WORK TO BE COMPLETED »
Reproduce everything from the line that contains "Student: And F29M with L32K, both in CDR1?" down to the line that contains "Tutor: It brings" in the listing below, word for word and nothing more. Leave the pictures out.

INPUT MATERIAL »

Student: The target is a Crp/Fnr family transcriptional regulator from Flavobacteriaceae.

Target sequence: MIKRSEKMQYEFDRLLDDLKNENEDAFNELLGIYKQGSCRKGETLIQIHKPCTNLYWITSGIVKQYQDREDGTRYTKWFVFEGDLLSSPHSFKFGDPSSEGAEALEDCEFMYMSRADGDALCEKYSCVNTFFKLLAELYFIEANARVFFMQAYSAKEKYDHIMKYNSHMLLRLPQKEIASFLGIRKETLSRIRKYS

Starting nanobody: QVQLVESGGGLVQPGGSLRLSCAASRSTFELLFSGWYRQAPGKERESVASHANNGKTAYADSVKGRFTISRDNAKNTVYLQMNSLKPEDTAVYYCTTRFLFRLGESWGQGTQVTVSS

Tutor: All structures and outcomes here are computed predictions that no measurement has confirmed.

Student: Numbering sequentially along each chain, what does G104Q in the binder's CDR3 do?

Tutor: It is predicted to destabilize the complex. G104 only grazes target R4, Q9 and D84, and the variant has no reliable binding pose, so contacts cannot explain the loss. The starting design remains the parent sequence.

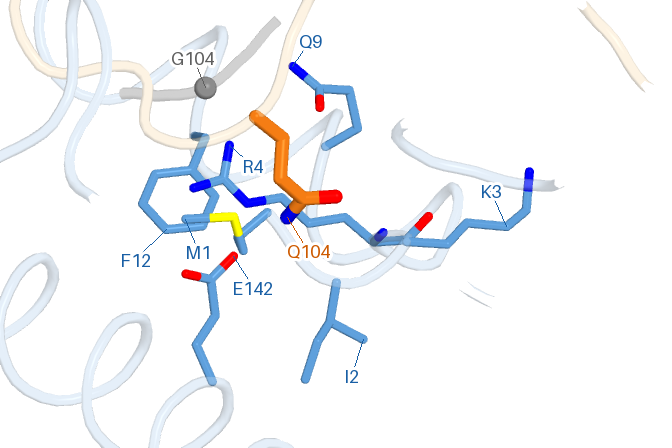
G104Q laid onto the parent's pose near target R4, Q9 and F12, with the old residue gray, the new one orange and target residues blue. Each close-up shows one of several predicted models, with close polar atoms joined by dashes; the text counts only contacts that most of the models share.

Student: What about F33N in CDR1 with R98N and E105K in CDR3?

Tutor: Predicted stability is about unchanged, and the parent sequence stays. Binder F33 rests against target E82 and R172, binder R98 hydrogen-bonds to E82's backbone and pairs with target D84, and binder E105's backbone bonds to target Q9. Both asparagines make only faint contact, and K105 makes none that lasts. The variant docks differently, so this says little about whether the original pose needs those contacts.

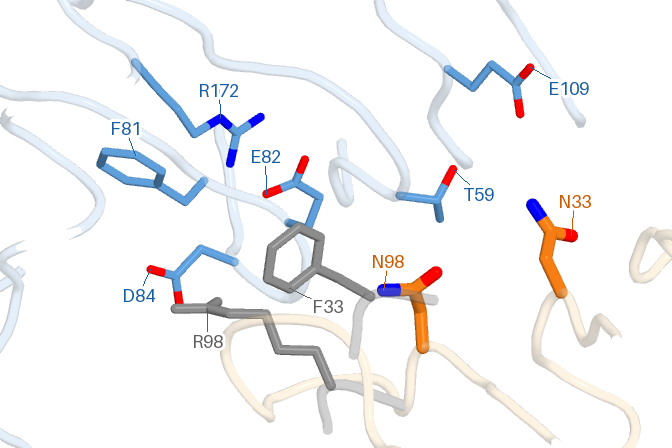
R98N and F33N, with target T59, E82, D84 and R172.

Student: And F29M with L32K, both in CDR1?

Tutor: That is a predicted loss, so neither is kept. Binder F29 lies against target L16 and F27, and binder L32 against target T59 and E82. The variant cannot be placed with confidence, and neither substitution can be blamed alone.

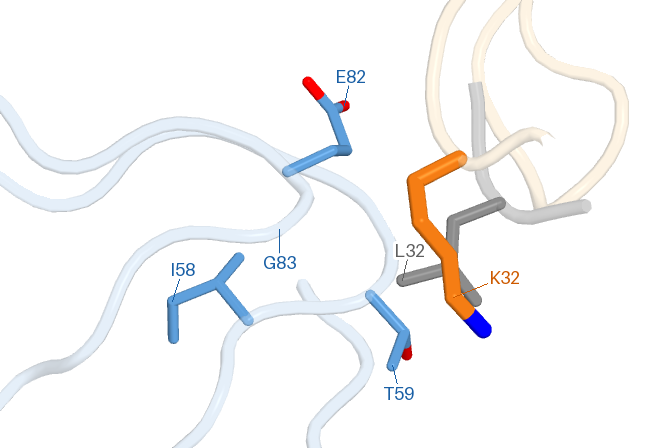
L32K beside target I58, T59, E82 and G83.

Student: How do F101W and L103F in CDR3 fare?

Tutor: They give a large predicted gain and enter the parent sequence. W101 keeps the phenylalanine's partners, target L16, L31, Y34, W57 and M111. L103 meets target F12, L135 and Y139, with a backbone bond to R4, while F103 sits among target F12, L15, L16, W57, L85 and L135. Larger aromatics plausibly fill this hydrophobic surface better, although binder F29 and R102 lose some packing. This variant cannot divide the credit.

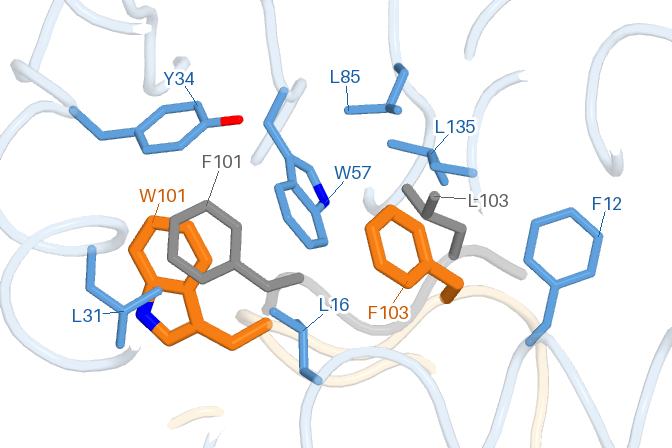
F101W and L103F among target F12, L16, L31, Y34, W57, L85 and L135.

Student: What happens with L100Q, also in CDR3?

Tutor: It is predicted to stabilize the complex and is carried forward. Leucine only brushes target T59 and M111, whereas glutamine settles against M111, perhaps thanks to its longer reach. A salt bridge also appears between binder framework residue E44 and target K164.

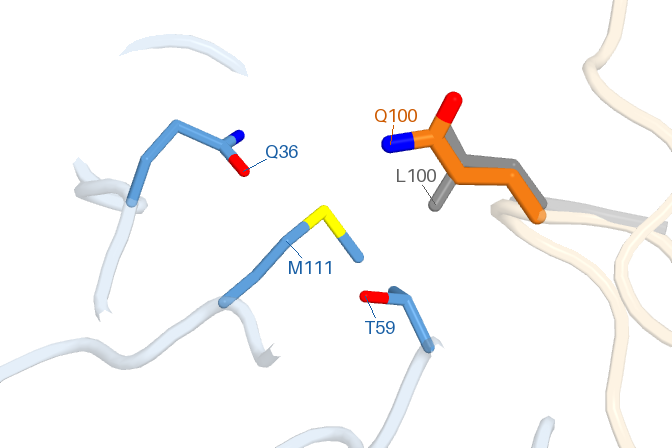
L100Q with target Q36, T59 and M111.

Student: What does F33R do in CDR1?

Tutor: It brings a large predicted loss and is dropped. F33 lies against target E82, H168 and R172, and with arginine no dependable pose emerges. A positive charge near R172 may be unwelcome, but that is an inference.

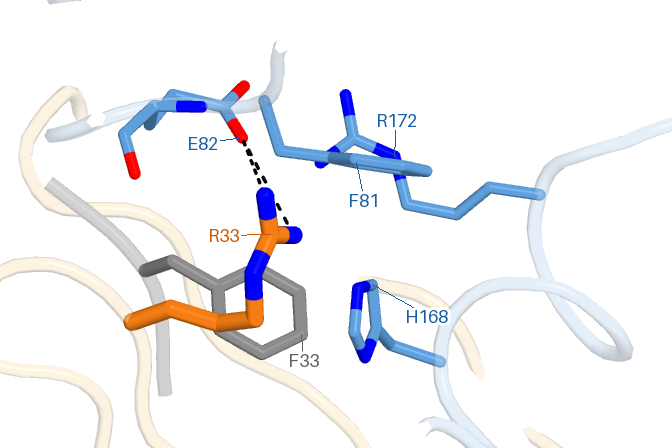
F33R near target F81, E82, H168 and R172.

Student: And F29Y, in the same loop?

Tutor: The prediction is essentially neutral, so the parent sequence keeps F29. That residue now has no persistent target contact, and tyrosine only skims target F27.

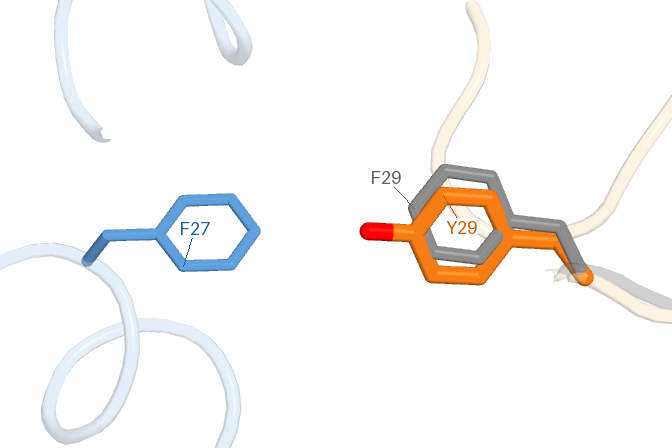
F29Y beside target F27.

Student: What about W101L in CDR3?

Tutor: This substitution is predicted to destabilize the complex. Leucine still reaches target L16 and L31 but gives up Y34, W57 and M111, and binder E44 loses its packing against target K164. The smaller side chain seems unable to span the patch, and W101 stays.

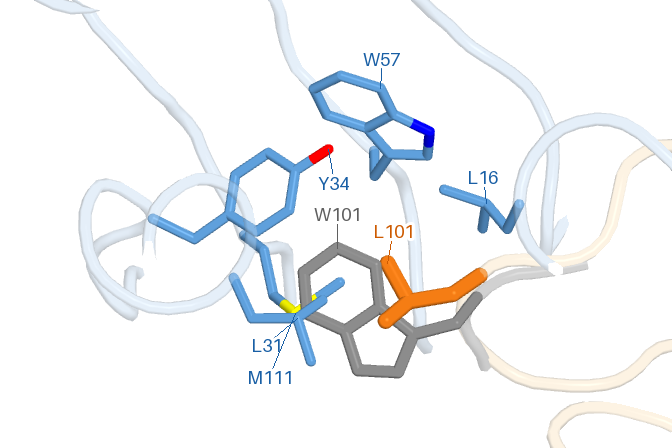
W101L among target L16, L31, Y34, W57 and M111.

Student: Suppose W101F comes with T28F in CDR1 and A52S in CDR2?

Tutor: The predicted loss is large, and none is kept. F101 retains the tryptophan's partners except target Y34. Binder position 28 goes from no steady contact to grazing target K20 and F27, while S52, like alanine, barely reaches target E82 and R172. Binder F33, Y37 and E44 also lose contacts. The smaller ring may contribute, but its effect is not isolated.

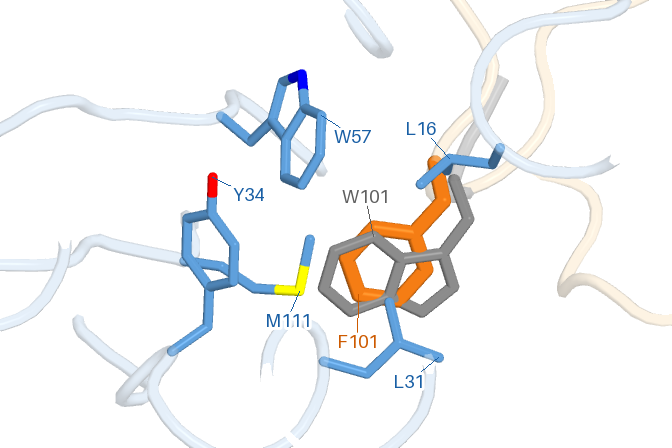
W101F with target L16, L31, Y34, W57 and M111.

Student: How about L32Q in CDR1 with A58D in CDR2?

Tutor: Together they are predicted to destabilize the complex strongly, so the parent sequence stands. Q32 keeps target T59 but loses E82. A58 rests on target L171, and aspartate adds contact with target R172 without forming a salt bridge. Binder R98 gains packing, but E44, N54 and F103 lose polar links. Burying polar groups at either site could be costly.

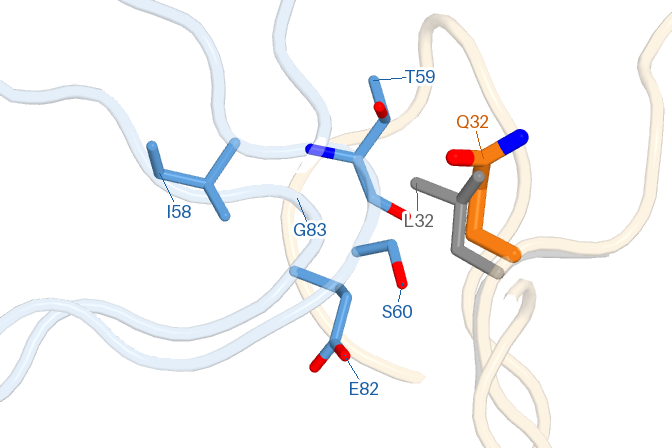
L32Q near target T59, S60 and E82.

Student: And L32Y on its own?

SOLVED PROBLEM »
Student: And F29M with L32K, both in CDR1?

Tutor: That is a predicted loss, so neither is kept. Binder F29 lies against target L16 and F27, and binder L32 against target T59 and E82. The variant cannot be placed with confidence, and neither substitution can be blamed alone.

L32K beside target I58, T59, E82 and G83.

Student: How do F101W and L103F in CDR3 fare?

Tutor: They give a large predicted gain and enter the parent sequence. W101 keeps the phenylalanine's partners, target L16, L31, Y34, W57 and M111. L103 meets target F12, L135 and Y139, with a backbone bond to R4, while F103 sits among target F12, L15, L16, W57, L85 and L135. Larger aromatics plausibly fill this hydrophobic surface better, although binder F29 and R102 lose some packing. This variant cannot divide the credit.

F101W and L103F among target F12, L16, L31, Y34, W57, L85 and L135.

Student: What happens with L100Q, also in CDR3?

Tutor: It is predicted to stabilize the complex and is carried forward. Leucine only brushes target T59 and M111, whereas glutamine settles against M111, perhaps thanks to its longer reach. A salt bridge also appears between binder framework residue E44 and target K164.

L100Q with target Q36, T59 and M111.

Student: What does F33R do in CDR1?

Tutor: It brings a large predicted loss and is dropped. F33 lies against target E82, H168 and R172, and with arginine no dependable pose emerges. A positive charge near R172 may be unwelcome, but that is an inference.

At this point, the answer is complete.